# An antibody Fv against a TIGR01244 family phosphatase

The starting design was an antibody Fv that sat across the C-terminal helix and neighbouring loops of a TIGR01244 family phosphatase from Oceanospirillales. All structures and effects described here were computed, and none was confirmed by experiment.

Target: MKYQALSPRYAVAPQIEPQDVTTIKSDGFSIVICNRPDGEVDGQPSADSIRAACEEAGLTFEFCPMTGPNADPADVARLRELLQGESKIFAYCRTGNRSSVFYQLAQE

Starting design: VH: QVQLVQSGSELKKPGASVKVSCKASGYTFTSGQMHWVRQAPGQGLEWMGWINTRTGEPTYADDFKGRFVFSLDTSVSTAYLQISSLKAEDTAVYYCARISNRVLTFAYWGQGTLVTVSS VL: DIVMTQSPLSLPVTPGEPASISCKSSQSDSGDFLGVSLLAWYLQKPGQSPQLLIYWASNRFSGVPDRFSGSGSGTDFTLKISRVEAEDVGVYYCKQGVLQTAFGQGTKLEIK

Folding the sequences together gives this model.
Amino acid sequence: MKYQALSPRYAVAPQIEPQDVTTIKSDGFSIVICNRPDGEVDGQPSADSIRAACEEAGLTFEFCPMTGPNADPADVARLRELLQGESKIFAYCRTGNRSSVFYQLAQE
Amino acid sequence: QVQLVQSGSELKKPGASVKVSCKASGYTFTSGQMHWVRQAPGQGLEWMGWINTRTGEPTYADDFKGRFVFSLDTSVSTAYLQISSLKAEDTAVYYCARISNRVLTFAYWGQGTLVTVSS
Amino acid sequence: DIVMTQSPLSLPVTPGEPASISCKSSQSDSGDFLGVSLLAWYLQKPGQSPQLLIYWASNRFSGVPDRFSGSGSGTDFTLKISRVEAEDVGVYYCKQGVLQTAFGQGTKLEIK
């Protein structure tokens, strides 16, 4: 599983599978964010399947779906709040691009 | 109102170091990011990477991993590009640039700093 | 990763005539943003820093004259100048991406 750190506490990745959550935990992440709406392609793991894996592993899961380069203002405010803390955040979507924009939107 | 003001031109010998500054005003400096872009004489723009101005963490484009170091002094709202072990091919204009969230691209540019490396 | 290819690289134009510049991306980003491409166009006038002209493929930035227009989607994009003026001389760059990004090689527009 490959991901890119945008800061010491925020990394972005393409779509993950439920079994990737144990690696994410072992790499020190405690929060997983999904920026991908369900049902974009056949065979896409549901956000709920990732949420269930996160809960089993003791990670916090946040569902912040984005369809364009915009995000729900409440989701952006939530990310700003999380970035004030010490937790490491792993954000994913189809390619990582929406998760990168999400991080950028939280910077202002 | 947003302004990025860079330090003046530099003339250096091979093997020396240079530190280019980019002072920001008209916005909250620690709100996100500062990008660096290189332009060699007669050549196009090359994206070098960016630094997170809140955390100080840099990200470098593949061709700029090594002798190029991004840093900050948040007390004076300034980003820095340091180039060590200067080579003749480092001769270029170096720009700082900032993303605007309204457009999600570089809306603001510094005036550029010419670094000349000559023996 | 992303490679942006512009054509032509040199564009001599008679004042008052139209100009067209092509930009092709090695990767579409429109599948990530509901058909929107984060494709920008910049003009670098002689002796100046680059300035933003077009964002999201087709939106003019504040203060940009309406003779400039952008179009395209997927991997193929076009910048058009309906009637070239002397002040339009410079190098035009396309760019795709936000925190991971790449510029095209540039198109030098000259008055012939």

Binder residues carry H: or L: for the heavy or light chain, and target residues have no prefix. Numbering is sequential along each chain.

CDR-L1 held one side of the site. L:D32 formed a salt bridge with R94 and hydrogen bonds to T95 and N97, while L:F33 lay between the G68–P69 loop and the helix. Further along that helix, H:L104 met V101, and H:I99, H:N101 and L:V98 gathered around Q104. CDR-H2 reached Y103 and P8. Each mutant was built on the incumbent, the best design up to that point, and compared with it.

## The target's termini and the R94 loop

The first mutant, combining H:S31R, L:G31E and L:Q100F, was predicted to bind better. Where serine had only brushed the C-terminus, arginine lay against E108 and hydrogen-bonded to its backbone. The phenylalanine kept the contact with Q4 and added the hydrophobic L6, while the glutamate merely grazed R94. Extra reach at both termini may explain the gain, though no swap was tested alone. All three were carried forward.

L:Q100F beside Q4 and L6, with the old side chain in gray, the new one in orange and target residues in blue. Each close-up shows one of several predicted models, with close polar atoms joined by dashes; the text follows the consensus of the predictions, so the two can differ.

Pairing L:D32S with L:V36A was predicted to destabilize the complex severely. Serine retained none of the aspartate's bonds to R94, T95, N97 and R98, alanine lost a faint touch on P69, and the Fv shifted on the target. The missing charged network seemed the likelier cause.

========================================================================

* _What to do_:
Copy every line above that includes the string "family".

* _Answer section_:
# An antibody Fv against a TIGR01244 family phosphatase
The starting design was an antibody Fv that sat across the C-terminal helix and neighbouring loops of a TIGR01244 family phosphatase from Oceanospirillales. All structures and effects described here were computed, and none was confirmed by experiment.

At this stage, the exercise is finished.